(INFORMATION SHOWN begins)
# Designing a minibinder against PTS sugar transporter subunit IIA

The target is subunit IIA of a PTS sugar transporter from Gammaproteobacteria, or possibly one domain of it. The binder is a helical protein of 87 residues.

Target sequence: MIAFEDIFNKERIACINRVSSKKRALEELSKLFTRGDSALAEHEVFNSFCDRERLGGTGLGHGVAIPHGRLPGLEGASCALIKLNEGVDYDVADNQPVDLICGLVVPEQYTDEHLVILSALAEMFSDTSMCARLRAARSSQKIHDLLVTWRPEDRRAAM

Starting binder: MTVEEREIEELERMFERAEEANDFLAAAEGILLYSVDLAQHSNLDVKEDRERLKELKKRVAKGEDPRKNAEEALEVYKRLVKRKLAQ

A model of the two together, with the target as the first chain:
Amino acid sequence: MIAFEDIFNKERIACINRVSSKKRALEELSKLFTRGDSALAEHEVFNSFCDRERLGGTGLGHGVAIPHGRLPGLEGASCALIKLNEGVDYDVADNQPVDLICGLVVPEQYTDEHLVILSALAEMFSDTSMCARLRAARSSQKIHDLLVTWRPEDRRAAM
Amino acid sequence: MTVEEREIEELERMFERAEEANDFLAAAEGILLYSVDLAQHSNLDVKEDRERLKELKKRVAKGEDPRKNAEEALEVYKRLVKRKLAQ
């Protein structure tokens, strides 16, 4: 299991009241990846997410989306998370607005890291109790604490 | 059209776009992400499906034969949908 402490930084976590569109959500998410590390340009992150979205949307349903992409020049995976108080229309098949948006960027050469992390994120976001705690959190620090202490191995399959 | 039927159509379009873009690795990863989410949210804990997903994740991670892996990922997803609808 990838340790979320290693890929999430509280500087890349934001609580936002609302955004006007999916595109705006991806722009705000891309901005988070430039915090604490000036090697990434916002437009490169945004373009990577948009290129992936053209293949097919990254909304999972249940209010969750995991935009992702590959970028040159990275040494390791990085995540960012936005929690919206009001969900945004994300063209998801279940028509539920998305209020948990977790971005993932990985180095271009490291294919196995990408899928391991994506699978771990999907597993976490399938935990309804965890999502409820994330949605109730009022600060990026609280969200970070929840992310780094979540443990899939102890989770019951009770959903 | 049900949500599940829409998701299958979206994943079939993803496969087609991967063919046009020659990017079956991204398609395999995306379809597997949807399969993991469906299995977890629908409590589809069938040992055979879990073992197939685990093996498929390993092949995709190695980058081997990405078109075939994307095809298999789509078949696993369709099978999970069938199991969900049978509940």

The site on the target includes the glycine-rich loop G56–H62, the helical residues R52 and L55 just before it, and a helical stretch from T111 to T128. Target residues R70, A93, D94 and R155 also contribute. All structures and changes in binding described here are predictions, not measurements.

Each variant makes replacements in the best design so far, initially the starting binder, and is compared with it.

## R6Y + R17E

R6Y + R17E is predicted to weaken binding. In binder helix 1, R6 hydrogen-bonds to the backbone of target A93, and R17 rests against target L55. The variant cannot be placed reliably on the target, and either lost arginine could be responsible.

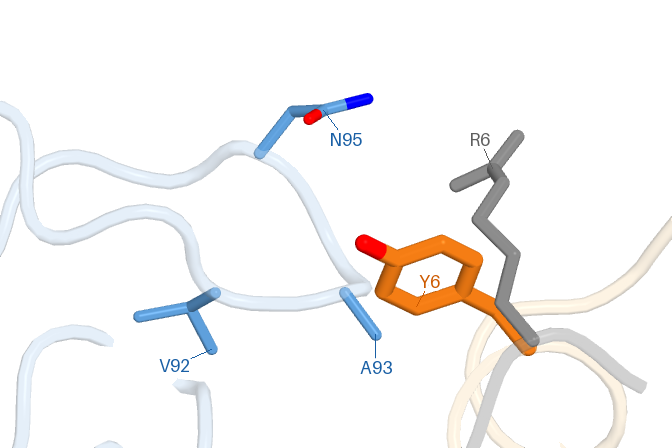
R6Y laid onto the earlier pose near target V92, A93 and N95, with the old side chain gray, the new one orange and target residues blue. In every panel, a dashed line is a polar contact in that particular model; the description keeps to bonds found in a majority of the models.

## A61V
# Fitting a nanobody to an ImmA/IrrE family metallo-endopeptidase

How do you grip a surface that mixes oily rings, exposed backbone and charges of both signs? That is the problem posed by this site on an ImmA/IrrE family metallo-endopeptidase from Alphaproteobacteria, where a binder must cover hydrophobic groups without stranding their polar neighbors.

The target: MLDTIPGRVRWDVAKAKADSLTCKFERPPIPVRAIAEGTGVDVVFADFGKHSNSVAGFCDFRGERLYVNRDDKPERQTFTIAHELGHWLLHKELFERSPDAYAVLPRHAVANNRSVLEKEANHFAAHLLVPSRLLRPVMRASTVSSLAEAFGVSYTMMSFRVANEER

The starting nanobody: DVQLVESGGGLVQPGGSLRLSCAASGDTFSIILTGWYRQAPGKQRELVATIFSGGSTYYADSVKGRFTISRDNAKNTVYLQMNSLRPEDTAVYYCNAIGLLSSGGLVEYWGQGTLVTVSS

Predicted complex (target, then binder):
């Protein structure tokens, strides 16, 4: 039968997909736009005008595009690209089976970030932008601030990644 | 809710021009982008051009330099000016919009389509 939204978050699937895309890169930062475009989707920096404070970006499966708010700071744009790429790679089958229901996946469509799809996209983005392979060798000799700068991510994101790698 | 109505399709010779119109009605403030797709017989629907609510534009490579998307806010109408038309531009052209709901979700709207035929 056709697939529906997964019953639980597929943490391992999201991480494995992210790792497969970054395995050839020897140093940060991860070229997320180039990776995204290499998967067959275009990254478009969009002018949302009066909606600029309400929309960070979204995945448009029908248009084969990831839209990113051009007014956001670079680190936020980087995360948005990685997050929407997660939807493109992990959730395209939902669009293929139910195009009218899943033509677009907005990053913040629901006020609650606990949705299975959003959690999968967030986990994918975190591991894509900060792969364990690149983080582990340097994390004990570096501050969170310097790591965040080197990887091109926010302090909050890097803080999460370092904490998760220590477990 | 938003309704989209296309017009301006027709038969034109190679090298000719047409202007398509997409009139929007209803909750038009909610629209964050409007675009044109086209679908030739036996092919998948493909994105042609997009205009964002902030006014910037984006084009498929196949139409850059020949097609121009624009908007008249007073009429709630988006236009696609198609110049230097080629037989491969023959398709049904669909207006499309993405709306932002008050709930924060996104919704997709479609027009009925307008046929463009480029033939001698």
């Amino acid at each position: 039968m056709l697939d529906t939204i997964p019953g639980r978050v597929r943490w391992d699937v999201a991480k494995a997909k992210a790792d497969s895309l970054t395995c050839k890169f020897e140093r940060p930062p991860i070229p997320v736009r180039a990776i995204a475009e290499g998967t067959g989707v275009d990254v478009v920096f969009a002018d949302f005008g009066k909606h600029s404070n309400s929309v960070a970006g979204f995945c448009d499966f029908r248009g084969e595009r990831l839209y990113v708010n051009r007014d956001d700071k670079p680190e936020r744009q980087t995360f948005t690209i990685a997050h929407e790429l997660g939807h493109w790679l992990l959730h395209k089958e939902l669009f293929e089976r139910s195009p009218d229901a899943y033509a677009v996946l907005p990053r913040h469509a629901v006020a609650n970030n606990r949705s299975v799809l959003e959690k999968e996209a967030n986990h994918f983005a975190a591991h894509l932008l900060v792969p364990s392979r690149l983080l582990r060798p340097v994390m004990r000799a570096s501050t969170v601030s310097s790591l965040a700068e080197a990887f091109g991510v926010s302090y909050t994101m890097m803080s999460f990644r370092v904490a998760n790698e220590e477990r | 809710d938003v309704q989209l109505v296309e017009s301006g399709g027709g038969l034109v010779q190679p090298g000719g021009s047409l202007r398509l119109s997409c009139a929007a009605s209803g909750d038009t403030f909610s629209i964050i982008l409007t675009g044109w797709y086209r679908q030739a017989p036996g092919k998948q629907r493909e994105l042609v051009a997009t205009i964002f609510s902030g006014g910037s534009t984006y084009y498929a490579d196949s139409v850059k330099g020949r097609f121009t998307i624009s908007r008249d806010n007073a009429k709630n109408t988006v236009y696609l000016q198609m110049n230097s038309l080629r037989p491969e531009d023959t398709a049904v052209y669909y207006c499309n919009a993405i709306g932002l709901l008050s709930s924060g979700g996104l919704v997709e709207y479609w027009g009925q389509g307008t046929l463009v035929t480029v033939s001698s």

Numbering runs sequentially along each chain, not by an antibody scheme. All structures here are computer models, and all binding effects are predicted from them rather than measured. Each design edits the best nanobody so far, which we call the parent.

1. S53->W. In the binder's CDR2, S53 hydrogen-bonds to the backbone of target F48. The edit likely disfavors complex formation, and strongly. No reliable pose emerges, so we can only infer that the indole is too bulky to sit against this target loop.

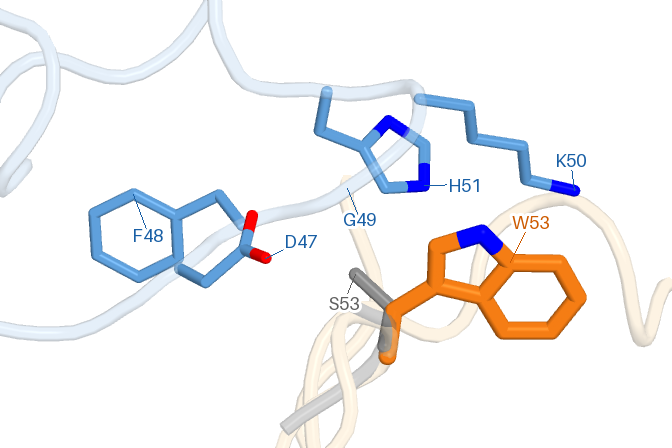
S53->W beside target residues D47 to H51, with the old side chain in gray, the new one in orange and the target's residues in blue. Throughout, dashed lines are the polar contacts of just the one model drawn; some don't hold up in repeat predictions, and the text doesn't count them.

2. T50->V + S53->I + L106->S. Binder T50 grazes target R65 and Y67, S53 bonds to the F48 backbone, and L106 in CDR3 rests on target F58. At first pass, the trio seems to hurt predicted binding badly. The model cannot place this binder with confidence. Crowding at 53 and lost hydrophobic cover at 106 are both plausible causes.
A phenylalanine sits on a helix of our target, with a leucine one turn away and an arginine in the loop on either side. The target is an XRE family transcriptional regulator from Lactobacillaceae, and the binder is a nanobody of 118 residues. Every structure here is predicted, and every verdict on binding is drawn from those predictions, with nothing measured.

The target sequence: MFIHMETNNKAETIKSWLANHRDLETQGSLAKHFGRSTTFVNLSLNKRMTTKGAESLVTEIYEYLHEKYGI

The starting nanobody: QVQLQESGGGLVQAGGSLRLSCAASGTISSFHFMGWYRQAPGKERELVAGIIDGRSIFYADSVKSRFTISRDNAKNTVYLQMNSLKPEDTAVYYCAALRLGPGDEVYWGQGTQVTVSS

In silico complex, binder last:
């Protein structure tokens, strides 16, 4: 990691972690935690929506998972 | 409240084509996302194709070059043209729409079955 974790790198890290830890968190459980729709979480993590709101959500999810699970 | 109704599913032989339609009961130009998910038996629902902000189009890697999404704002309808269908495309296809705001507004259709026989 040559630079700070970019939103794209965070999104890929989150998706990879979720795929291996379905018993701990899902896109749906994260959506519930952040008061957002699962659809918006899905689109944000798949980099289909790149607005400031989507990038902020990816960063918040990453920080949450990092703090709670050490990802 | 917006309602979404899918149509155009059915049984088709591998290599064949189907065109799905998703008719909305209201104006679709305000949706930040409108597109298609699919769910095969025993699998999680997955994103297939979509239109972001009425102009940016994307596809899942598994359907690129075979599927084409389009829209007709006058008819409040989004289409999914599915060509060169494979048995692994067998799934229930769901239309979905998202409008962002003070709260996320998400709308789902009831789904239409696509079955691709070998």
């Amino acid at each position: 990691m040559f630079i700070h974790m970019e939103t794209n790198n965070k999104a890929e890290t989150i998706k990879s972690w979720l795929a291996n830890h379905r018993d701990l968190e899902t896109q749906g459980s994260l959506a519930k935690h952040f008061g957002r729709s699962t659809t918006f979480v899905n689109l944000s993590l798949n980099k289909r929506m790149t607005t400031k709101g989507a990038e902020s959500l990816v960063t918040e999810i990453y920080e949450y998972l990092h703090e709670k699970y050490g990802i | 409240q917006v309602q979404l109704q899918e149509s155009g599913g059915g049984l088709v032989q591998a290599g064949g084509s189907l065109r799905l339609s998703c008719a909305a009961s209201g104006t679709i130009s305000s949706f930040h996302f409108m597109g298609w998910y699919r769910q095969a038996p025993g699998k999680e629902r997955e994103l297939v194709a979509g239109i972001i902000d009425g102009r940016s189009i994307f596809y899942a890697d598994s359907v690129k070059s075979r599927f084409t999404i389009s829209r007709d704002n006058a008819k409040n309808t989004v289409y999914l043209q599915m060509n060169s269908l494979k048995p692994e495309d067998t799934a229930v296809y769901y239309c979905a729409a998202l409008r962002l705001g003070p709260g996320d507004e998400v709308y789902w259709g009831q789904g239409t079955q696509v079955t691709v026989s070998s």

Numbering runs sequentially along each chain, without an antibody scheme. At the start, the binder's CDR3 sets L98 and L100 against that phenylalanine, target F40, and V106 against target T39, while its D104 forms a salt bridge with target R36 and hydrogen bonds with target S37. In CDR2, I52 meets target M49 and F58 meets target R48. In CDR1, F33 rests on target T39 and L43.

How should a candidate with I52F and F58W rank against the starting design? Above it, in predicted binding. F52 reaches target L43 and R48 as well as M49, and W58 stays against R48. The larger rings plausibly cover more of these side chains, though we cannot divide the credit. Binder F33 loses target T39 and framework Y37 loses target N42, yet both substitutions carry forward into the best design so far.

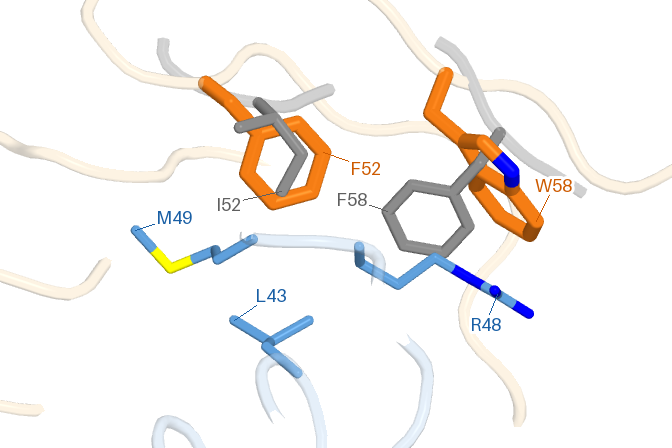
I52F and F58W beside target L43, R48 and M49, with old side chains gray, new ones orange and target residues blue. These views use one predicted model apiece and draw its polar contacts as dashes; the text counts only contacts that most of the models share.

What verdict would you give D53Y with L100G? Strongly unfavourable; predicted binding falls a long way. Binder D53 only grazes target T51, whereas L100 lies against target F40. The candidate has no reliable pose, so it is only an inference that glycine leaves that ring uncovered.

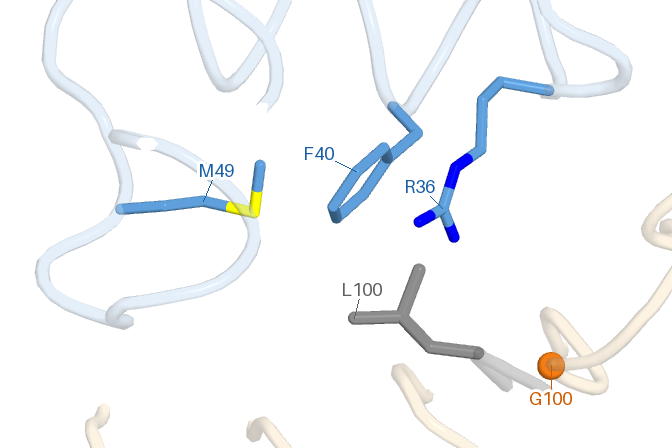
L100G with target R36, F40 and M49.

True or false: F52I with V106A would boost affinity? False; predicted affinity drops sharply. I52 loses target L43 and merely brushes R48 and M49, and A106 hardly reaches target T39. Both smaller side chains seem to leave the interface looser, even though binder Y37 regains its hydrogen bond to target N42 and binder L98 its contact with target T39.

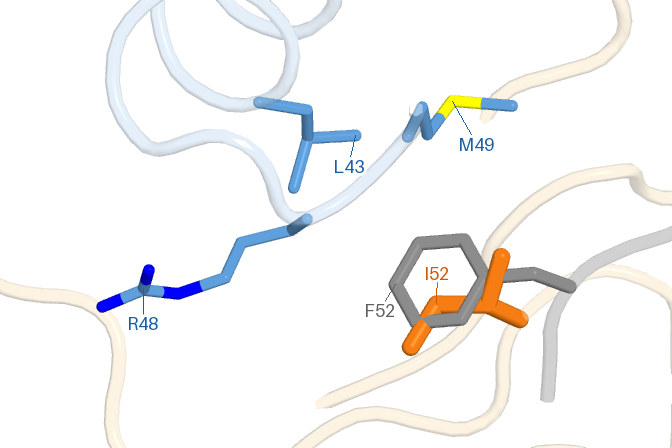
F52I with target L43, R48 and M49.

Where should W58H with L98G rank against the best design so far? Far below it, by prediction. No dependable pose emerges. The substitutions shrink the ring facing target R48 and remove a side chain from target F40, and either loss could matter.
(INFORMATION SHOWN ends)
Work out how many lines of the material above contain "sugar", then write that number alone.

**SOLUTION TO THIS TASK**: 2